======== Records to use ========

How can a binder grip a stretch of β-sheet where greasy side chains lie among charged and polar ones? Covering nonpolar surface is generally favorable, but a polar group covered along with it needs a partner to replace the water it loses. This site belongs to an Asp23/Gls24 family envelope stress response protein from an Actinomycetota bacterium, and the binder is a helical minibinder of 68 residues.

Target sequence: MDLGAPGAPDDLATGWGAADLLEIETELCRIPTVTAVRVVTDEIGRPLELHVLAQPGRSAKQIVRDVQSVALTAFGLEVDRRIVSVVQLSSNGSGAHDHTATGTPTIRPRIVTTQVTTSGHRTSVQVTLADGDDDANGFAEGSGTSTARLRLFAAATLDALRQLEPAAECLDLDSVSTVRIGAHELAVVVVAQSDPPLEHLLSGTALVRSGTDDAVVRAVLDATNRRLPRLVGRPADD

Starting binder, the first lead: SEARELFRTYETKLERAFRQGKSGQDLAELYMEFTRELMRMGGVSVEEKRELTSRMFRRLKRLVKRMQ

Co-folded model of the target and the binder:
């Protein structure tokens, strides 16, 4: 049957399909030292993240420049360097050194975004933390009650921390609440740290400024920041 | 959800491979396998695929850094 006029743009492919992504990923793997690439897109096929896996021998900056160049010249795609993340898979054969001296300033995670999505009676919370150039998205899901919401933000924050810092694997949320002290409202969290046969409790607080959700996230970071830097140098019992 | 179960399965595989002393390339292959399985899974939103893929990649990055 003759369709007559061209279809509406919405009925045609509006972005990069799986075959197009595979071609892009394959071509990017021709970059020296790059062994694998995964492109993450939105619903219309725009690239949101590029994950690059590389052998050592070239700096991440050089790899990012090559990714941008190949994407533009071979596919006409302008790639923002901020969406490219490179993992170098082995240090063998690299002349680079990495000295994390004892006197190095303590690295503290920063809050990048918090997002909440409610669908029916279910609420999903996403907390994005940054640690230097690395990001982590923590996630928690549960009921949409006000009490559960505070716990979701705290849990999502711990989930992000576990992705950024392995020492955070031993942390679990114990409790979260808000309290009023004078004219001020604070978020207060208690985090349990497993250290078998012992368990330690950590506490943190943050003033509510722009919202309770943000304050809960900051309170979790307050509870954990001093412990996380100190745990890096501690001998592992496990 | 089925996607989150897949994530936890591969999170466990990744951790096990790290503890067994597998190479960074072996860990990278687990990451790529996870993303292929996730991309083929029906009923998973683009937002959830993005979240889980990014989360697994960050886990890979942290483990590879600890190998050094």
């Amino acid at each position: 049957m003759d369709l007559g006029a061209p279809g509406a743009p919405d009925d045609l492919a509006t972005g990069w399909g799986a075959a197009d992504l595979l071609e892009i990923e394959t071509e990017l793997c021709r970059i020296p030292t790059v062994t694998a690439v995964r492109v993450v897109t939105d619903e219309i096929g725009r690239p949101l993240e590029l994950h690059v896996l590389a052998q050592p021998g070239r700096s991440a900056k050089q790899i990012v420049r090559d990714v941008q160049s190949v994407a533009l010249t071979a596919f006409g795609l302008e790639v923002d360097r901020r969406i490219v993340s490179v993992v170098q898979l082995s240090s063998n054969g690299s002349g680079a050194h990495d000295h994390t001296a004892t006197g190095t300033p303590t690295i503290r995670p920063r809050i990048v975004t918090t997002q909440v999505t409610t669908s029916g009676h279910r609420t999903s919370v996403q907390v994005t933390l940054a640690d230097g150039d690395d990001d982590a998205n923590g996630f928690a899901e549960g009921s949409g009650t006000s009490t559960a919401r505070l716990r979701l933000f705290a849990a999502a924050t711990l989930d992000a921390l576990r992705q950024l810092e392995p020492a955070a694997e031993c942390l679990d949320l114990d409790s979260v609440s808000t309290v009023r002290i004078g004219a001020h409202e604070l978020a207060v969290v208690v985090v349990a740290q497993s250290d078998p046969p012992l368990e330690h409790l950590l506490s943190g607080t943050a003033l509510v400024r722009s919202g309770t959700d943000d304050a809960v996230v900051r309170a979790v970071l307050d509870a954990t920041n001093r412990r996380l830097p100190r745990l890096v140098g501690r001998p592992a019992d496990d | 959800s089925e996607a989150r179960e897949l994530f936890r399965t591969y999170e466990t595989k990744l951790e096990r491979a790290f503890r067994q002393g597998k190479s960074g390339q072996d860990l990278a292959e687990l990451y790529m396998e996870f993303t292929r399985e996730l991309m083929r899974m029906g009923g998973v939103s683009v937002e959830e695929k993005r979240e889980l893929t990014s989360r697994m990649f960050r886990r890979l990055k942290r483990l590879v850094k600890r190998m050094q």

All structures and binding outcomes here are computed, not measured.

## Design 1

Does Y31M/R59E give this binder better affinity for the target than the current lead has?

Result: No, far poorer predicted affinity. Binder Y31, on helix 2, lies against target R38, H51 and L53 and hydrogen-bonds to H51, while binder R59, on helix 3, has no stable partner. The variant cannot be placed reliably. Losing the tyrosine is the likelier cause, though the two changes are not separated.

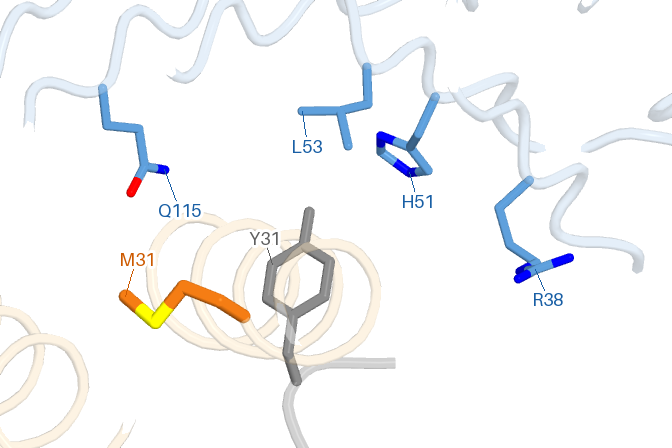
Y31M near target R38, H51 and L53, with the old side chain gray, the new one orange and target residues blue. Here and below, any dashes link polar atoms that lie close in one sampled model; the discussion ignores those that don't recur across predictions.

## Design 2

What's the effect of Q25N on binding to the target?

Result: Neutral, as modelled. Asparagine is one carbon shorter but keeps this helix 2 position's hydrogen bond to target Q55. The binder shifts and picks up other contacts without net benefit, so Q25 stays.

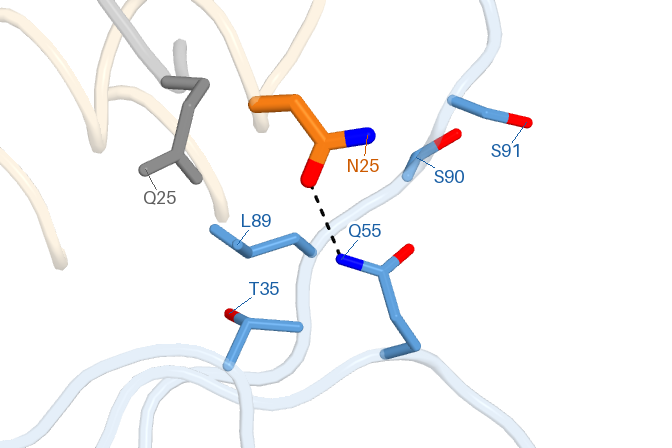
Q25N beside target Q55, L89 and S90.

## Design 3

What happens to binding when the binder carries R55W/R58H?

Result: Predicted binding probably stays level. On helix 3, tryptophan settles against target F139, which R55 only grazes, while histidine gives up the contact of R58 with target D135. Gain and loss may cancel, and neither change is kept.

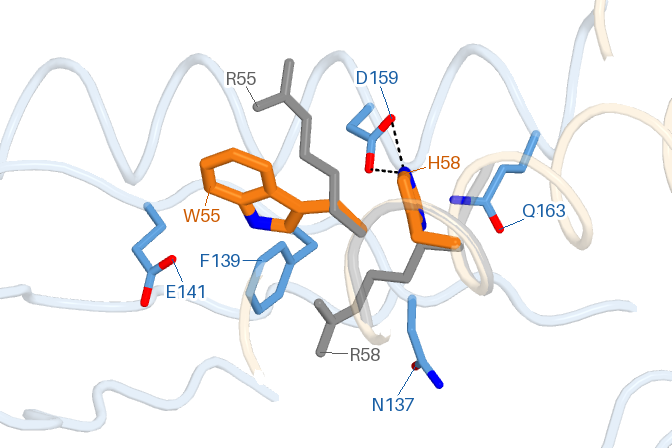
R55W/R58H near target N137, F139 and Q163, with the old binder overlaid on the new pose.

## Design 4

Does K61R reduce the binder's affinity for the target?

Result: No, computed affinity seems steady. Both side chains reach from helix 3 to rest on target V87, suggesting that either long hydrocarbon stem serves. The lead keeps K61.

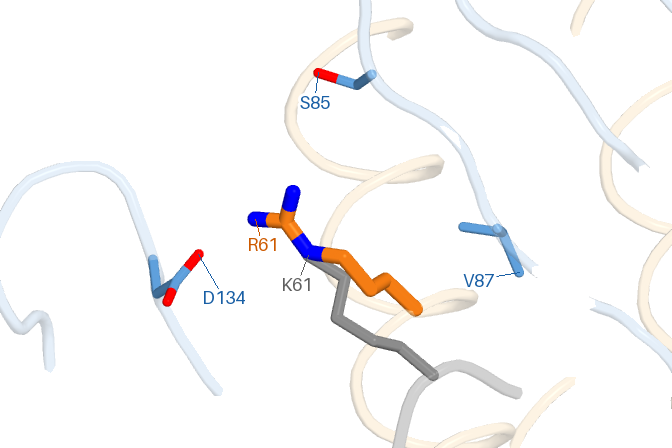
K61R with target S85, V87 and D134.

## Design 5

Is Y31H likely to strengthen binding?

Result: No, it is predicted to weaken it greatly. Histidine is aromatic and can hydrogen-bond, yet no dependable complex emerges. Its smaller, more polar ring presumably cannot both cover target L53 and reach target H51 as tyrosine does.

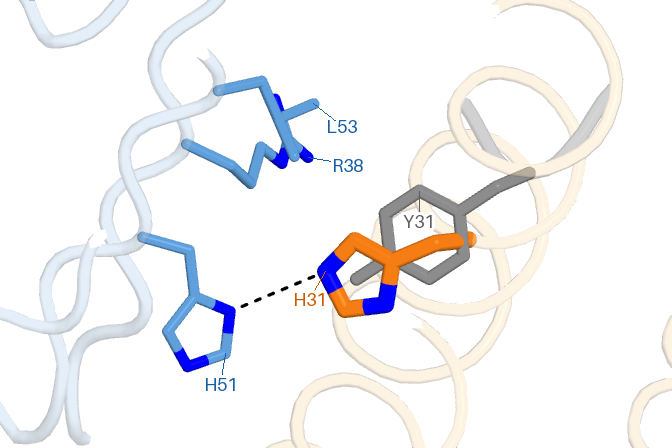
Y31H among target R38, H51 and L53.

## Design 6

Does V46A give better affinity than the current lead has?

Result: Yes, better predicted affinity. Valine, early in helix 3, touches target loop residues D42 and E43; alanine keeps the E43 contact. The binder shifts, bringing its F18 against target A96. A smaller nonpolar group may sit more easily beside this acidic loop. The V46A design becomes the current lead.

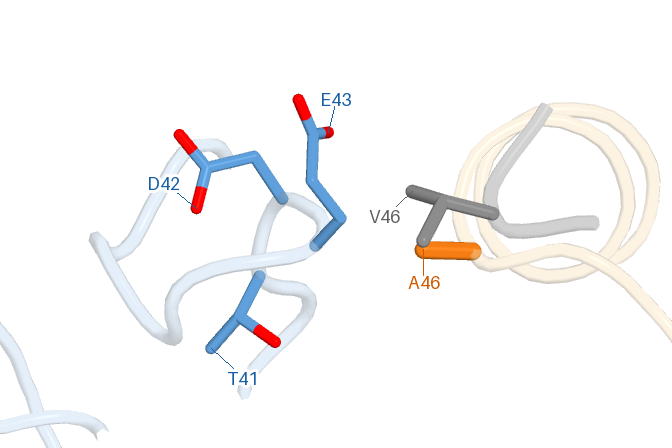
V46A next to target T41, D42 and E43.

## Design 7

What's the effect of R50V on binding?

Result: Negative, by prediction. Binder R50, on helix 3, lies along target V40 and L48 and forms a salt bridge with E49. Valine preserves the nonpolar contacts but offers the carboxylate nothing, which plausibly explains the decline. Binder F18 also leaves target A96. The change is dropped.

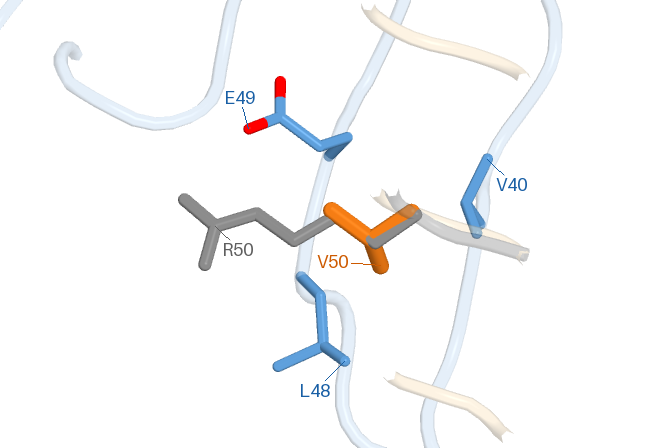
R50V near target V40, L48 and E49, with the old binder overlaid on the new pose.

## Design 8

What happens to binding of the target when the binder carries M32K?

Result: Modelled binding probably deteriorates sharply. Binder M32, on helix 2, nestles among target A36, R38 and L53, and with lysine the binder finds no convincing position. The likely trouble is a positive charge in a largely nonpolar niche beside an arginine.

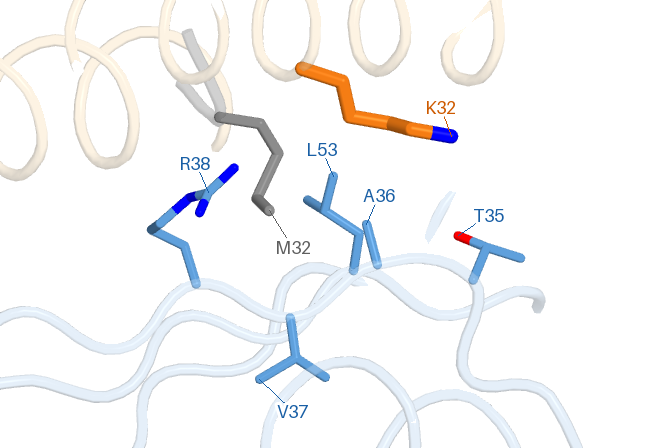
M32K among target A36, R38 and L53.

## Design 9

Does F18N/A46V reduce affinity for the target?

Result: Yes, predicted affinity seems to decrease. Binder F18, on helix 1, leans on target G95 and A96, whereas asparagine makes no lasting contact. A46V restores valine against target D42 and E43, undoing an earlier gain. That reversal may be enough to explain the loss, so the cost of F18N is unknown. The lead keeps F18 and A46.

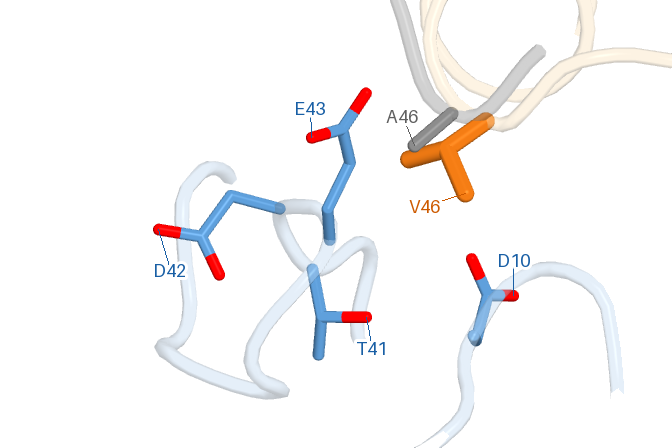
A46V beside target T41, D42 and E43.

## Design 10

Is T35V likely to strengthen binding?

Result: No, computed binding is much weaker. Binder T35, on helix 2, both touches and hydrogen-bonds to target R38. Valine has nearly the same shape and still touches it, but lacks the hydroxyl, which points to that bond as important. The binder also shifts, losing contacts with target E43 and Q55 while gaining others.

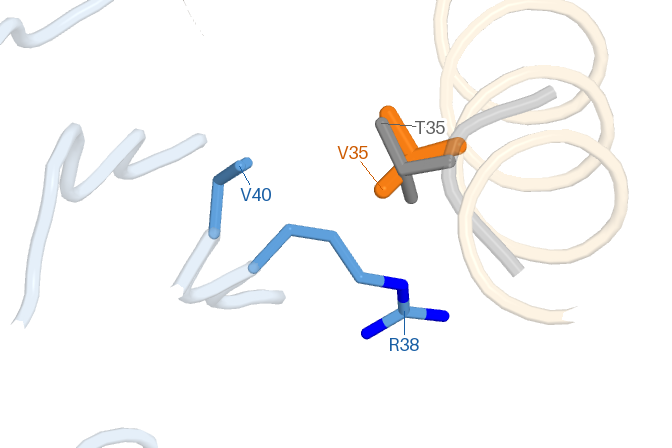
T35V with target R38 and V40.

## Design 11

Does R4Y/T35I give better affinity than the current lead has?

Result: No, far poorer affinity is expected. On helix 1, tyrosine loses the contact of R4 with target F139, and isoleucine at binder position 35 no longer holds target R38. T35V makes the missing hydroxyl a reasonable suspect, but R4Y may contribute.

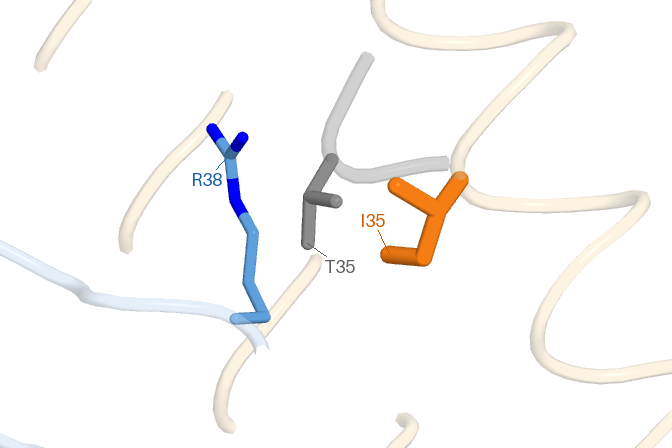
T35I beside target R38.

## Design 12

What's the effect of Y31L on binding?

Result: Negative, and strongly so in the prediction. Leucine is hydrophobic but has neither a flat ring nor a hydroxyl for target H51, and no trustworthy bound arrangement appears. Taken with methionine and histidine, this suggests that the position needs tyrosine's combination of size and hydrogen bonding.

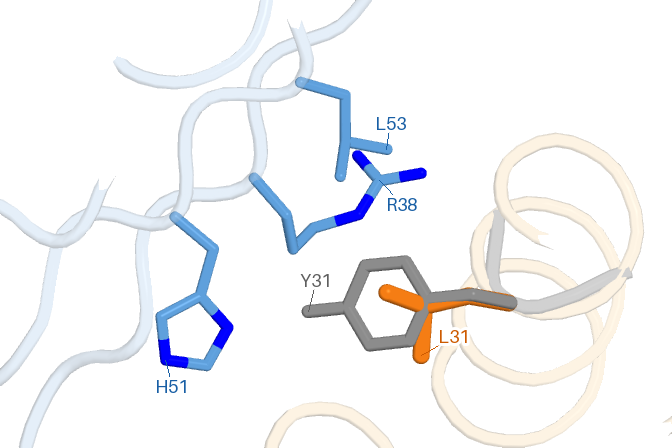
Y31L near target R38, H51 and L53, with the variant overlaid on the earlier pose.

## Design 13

========

In the listing above, find the line with "Is Y31H likely to strengthen binding?" and output every line through the one with "Does V46A give", exactly, without the pictures.

(Exercise solution):
Is Y31H likely to strengthen binding?

Result: No, it is predicted to weaken it greatly. Histidine is aromatic and can hydrogen-bond, yet no dependable complex emerges. Its smaller, more polar ring presumably cannot both cover target L53 and reach target H51 as tyrosine does.

Y31H among target R38, H51 and L53.

## Design 6

Does V46A give better affinity than the current lead has?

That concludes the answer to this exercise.